Ces deux exemples doivent inciter à « réinventer le modèle d’affaires pour demain, afin de réconcilier social et environnemental, plaide Fabrice Bonnifet, directeur développement durable du groupe Bouygues, la plupart des solutions pour faire autrement existent déjà à l’intérieur des entreprises ­: il faut juste les laisser s’exprimer­ ». Elisa Yavchitz, directrice générale des Canaux, maison des économies solidaires et innovantes, rebondit­ : « L’intelligence ne réside pas qu’à un seul endroit. Elle peut être à l’intérieur d’un groupe, et stimulée par de l’intrapreneuriat, mais elle peut aussi venir de collectifs citoyens et d’activistes parfois plus radicaux. ­» Françoise Bouyer, ex-dirigeante chez LVMH, aujourd’hui à la tête d’un cabinet international de recrutement et de conseil spécialisé sur le genre, BeThe1, plaide ainsi pour revoir le management de manière radicale, dans le sens d’une plus grande inclusion. «­ Il faut remplacer le management par l’amour, dit-elle, provocante. Aujourd’hui, toute la culture managériale repose sur des valeurs que la société nous a appris à considérer comme “masculines” l’action, le charisme, la force, etc. Et on promeut trop les prises de décisions dictées par elles. Or on sait que les projets menés avec des valeurs considérées comme “féminines” l’écoute, l’empathie, la recherche de consensus, etc., se révèlent bien plus efficaces. Ce distinguo est bien entendu artificiel, puisqu’on porte en nous toutes ces valeurs, mais il faut enfin nous autoriser à pouvoir toutes les exprimer, cela réduira les discriminations. Mieux équilibrer ces valeurs est selon elle indispensable pour aboutir à une véritable égalité, favorisant les liens humains.

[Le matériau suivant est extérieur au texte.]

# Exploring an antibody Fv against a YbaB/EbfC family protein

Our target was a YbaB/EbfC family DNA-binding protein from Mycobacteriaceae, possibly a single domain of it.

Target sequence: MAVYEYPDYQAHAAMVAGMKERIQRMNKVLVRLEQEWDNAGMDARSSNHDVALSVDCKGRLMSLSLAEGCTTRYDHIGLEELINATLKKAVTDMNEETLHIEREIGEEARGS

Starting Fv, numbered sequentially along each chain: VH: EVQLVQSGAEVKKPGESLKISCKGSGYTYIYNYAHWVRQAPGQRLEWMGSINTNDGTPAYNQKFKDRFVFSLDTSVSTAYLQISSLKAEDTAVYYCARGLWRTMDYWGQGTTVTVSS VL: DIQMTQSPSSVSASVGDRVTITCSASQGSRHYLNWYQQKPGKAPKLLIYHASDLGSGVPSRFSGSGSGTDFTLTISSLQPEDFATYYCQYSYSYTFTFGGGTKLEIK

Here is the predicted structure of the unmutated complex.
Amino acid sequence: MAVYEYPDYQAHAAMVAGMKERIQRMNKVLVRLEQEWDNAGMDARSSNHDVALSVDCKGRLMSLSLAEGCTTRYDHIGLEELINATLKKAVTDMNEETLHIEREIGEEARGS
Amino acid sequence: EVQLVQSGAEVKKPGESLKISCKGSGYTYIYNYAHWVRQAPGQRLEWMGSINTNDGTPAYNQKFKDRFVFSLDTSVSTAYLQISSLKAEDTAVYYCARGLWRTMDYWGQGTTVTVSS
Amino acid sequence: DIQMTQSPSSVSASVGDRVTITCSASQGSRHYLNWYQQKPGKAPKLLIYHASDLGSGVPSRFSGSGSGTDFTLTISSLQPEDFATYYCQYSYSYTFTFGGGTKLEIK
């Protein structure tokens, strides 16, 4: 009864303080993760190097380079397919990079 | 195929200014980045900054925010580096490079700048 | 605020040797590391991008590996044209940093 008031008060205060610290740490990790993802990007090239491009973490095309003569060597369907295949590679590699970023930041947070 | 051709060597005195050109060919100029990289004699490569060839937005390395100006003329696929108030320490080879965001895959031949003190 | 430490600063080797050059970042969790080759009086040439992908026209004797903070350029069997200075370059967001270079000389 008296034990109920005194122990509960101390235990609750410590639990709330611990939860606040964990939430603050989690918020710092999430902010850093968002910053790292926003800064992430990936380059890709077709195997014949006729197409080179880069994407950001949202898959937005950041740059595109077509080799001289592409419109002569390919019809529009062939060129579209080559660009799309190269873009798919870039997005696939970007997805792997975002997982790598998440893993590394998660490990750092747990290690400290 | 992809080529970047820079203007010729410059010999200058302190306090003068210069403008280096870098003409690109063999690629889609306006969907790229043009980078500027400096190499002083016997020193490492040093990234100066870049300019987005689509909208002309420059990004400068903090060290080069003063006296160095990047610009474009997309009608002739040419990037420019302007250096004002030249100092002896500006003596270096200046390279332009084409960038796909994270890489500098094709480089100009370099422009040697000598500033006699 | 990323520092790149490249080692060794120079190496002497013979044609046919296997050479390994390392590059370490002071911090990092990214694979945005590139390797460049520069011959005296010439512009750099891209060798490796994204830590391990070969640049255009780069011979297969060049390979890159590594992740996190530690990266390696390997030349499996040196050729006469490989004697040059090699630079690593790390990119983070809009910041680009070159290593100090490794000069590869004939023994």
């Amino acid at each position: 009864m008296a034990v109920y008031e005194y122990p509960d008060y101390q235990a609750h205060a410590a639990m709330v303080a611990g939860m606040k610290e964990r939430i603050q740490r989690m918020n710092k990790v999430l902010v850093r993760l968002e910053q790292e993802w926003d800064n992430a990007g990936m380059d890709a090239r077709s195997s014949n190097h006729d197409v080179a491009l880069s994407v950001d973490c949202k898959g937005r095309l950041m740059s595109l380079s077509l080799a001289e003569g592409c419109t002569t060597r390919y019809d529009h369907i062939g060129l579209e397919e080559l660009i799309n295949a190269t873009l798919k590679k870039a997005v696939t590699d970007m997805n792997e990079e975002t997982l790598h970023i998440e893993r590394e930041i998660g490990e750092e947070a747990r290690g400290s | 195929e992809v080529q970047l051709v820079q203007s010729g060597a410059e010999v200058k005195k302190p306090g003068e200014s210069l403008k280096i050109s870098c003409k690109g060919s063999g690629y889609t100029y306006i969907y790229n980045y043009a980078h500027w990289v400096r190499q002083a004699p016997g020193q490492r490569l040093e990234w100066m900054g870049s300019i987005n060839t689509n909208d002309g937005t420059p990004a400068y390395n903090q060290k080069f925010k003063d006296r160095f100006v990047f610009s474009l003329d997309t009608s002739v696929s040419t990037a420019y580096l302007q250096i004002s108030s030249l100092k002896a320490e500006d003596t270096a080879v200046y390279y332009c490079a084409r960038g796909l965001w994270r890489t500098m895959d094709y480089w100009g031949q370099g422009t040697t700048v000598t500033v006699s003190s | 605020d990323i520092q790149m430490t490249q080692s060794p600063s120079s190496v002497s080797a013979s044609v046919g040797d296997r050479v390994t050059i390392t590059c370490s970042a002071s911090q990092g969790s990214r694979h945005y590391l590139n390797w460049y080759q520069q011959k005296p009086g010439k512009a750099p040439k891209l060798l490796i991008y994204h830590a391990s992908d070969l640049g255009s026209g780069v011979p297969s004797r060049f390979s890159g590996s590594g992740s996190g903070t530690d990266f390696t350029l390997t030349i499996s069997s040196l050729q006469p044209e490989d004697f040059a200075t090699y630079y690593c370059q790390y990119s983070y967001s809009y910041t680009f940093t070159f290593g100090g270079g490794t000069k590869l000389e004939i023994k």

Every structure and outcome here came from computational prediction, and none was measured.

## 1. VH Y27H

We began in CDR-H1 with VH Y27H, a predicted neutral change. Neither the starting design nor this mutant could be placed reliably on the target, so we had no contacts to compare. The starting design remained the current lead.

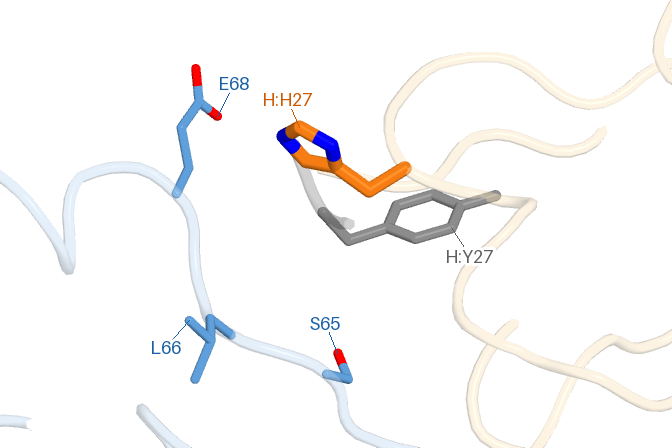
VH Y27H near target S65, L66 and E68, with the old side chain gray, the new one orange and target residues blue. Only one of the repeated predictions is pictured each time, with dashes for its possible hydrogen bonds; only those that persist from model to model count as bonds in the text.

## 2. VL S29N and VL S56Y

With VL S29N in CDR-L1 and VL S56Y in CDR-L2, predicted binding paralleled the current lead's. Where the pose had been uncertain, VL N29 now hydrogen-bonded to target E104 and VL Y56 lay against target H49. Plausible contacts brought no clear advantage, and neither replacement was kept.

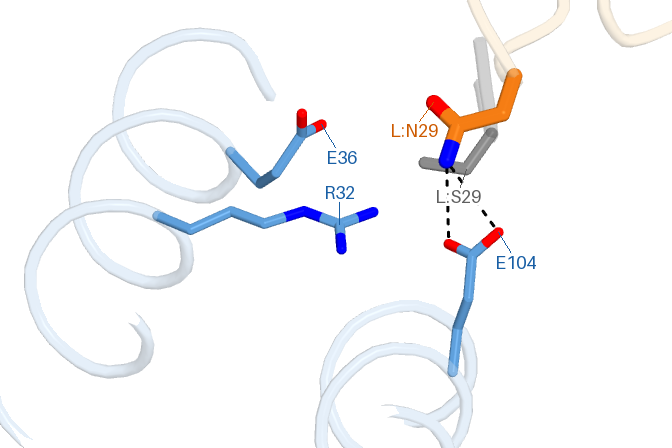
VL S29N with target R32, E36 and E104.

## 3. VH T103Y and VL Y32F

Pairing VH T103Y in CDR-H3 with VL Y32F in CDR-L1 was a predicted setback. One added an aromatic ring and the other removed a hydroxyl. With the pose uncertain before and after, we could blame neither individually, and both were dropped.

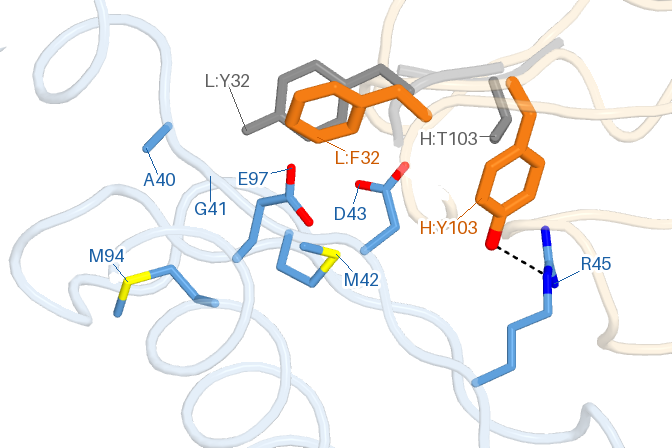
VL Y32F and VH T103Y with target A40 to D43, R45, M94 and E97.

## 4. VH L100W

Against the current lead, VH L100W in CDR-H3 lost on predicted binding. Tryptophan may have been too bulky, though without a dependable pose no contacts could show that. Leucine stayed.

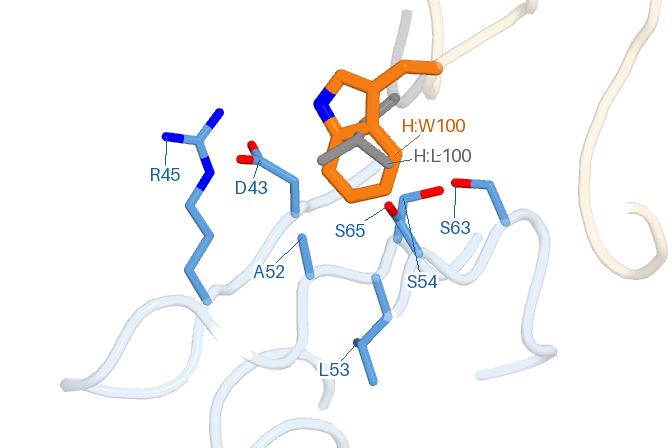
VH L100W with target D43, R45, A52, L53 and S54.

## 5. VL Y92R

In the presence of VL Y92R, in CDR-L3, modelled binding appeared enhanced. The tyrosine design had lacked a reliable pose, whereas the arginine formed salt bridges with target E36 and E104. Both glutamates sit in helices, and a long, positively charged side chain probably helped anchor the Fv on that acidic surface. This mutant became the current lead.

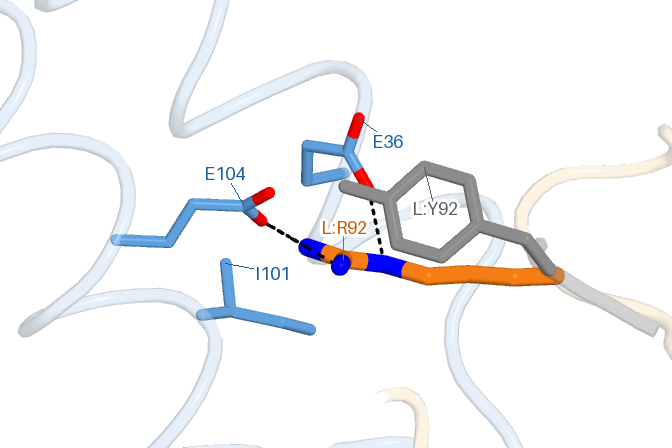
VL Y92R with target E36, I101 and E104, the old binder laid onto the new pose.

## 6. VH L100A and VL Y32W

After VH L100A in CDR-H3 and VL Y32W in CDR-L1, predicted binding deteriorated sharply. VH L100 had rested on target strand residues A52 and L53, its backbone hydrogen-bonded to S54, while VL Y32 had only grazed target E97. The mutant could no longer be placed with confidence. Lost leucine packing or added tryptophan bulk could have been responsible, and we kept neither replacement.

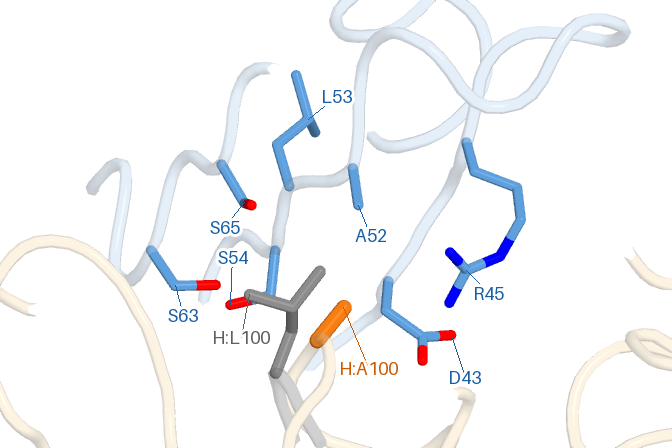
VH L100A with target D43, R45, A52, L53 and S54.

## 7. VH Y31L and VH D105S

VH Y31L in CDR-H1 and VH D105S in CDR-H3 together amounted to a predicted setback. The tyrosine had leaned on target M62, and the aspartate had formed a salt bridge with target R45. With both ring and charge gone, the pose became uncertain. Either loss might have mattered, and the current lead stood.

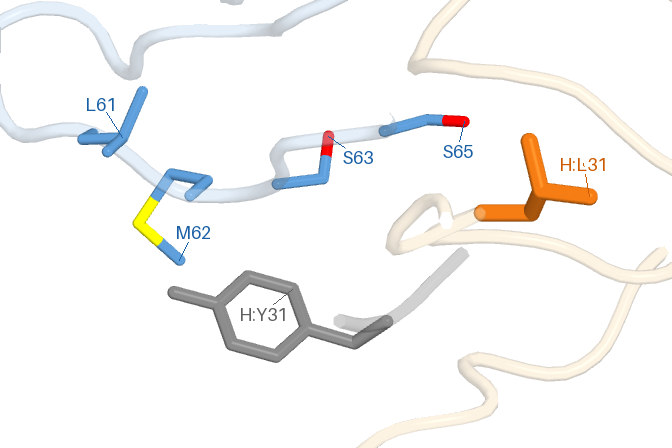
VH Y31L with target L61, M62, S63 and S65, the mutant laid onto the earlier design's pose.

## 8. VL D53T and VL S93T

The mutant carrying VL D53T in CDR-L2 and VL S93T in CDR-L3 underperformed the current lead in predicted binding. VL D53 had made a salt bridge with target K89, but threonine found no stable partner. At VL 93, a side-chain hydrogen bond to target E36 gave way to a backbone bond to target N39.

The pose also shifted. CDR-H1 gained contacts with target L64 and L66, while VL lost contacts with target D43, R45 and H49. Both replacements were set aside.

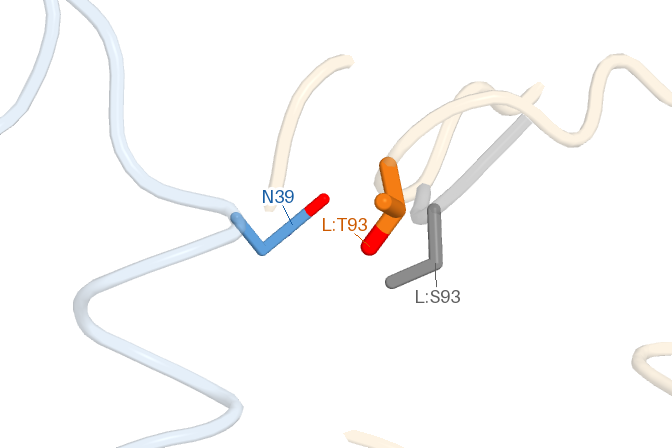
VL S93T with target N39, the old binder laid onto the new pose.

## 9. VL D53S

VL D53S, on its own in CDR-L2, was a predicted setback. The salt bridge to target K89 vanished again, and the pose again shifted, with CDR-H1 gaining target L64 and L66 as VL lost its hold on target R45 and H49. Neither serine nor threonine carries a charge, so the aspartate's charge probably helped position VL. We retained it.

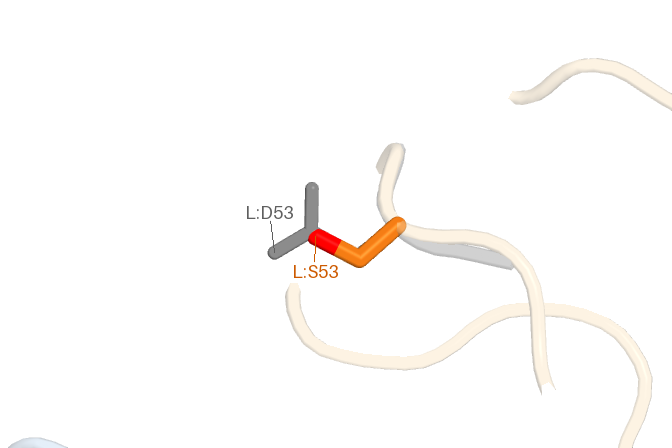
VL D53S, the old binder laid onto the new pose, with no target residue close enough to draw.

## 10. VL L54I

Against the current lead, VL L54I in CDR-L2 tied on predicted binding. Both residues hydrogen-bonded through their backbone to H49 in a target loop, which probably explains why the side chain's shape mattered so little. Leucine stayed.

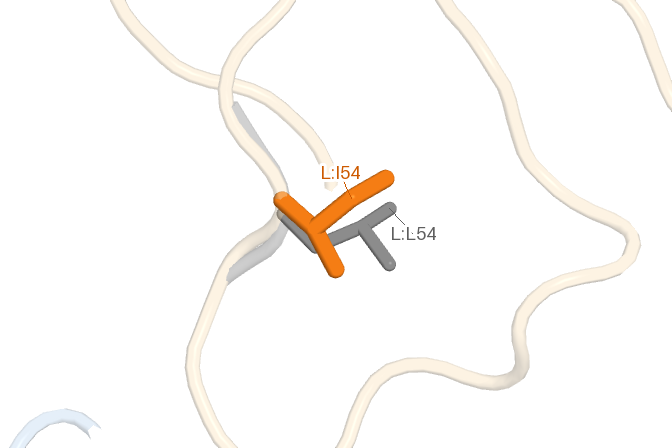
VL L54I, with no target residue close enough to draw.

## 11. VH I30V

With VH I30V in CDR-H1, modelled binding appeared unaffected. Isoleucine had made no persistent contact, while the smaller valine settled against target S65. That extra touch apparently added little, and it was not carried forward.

L’idée est partagée par nos intervenants.

L’entreprise de 2049 portera dans son ADN une vision sociétale fondamentale, insiste Pascal Lorne, président de la French Tech Aix-Marseille et fondateur de Gojob. On voit que pour tenir une entreprise ­et ça s’est accéléré ces derniers mois avec le travail à distance­, il faut que le projet soit porteur de sens, qu’il parle à chacun, dans son fond comme dans sa forme. Sinon, ça se délite. ­

Pour y parvenir, de nouvelles formes de structure d’entreprise ou de salariat peuvent être imaginées. Mais l’important, insiste Marylise Léon, secrétaire générale adjointe de la CFDT, c’est bien « ­la participation des personnes dans les décisions qui les concernent. Finalement, peu importe leur statut, il faut les mêmes droits pour tous, et une plus grande implication dans la concrétisation de la vision de l’entreprise.­ » Que ce soit sur le plan managérial, social ou environnemental, tout le monde a un rôle à jouer pour construire en­2049 une entreprise libérée des servitudes d’aujourd’hui.